Utilizing the skills that are already there
“Some of our inmates were farmers before they were incarcerated and we know we can hone their abilities instead of just wasting time inside their cells waiting for their cases to be called in court since the pandemic has caused almost all government transactions like court hearings to be put on hold,” the jail officer said.
He added that they only utilized five to eight PDLs on a rotational basis because they can’t allow a large number of inmates out of their cells.
They did this by choosing only PDLs and inmates with petty crimes or those who are waiting for approval on their probation. And most importantly, these inmates have to be trusted.
In the meantime, De Leon added that the personnel of the city jail were also engaged in the project because they saw it as a hobby to keep them busy during the lockdown.
Several of the jail personnel have knowledge on vegetable gardening. De Leon himself graduated from a three-month training on vegetable gardening by the SM Foundation back in 2018.
Presently, the vegetables that they produce are consumed by the inmates in addition to their daily subsistence. When the lockdown policy is finally lifted, De Leon shared that they plan to market their produce as a source of additional livelihood for the inmates.

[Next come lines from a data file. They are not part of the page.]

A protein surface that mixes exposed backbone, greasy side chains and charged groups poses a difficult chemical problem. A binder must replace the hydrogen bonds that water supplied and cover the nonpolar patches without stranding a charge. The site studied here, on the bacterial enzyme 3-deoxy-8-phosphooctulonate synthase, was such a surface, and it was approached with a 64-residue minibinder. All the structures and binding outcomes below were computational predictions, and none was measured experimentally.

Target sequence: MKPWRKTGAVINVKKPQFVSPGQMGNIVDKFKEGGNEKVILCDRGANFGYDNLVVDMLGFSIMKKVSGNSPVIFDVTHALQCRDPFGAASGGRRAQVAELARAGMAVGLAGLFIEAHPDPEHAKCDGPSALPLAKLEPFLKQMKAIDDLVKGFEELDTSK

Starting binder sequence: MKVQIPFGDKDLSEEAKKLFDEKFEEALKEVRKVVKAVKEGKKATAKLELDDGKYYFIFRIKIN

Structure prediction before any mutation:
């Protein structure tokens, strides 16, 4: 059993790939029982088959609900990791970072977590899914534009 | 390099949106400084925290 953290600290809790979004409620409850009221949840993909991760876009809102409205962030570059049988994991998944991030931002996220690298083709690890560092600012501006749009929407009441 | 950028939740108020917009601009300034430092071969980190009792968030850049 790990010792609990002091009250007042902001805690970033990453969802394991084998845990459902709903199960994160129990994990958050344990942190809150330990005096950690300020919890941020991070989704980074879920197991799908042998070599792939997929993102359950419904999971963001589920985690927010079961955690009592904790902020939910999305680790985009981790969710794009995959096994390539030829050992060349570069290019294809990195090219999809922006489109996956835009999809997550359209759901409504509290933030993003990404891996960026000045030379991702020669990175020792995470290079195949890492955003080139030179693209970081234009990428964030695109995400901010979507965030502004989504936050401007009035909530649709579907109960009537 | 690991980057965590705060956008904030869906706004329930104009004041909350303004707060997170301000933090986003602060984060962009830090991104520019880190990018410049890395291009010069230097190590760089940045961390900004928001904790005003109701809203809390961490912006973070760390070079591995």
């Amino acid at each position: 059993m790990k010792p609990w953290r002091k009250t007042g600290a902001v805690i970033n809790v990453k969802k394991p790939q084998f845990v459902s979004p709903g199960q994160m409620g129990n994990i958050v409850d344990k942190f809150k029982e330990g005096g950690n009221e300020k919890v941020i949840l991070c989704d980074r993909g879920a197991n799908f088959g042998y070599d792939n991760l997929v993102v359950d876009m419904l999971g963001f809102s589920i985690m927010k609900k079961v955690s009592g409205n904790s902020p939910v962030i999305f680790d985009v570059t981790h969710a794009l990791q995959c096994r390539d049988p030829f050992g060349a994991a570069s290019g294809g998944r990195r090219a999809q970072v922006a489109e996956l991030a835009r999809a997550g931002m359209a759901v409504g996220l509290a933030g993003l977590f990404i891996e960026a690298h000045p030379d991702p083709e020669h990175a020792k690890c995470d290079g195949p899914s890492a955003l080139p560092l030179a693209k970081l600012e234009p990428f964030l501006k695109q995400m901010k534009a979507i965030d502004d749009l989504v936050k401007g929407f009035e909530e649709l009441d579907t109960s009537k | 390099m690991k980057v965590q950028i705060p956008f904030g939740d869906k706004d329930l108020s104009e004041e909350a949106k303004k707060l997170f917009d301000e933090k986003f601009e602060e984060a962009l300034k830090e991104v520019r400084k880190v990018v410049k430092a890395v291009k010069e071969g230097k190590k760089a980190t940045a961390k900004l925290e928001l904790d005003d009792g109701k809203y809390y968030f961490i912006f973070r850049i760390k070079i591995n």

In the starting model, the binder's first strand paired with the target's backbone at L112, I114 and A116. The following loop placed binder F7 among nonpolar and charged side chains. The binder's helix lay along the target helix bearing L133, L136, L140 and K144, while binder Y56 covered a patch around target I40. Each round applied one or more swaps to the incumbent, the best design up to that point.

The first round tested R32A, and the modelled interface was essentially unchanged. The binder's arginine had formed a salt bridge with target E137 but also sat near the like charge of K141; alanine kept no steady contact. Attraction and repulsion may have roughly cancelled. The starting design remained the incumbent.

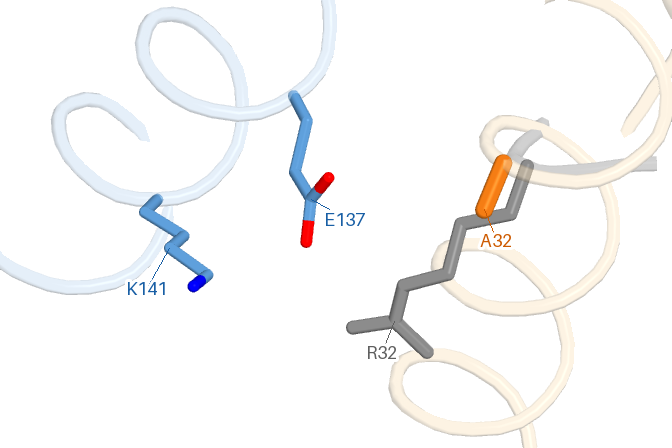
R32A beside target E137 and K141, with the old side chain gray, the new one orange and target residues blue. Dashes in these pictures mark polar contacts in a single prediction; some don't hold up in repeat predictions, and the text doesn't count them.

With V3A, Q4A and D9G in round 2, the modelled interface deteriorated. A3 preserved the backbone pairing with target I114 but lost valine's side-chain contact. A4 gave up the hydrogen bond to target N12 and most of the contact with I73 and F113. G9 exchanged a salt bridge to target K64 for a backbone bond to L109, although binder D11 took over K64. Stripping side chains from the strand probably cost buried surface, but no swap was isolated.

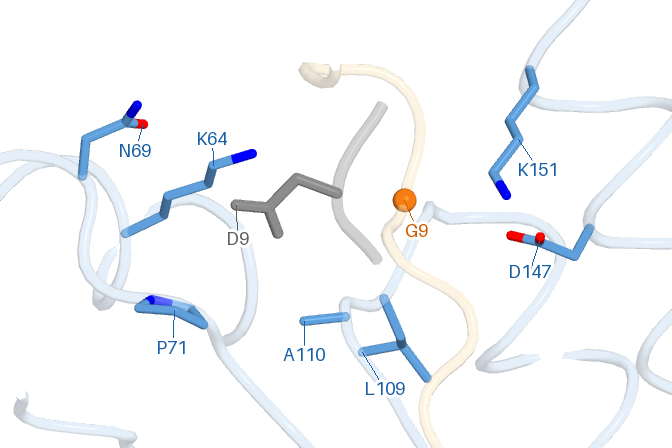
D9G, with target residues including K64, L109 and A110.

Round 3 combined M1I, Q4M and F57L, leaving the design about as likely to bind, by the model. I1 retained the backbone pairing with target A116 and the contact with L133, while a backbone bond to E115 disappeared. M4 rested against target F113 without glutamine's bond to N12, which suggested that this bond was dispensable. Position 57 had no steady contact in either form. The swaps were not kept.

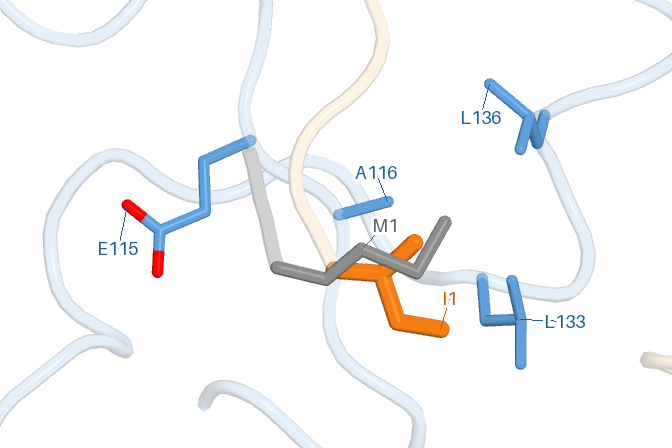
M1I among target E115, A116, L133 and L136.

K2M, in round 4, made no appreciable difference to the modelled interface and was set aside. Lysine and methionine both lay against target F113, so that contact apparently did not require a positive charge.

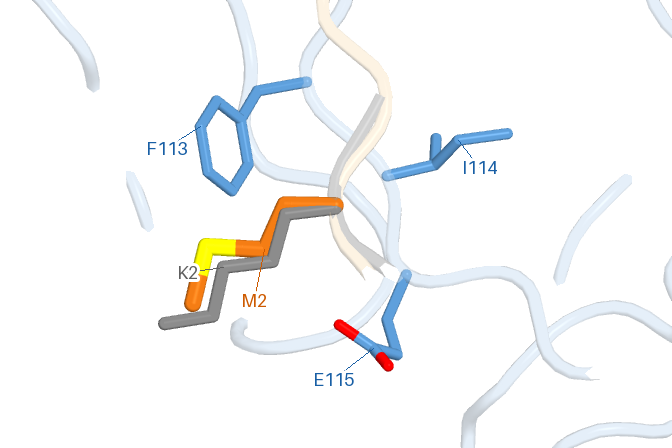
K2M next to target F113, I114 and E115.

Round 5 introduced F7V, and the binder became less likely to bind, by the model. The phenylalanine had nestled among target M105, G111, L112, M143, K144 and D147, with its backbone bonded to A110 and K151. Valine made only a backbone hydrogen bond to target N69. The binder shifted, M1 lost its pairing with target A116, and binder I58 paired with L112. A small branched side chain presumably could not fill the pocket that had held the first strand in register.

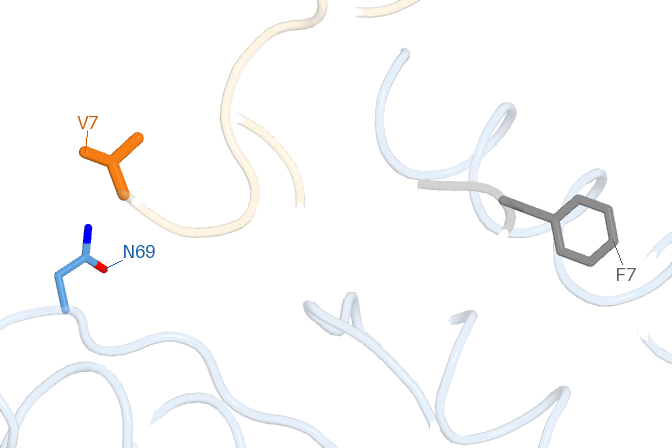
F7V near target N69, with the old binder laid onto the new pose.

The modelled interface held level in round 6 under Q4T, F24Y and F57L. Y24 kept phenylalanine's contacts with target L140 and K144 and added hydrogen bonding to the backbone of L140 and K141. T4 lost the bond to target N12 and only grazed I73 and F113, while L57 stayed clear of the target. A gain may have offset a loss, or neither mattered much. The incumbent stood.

Other than growing vegetables, the LDJ warden also decided to care for livestock such as native chickens, geese, turkeys, ducks, and pigs.
“This is a very memorable experience for us because despite the crisis we are facing today, we managed to make something productive. We have also proved that in every problem we face, there’s always hope in every trial,” De Leon said.
As for the PDLs, De Leon also said that when they go back to mainstream society, they can tell a story that their stay in LDJ has been both worthwhile and productive.
This article appeared in Agriculture Monthly’s July to August 2020 issue.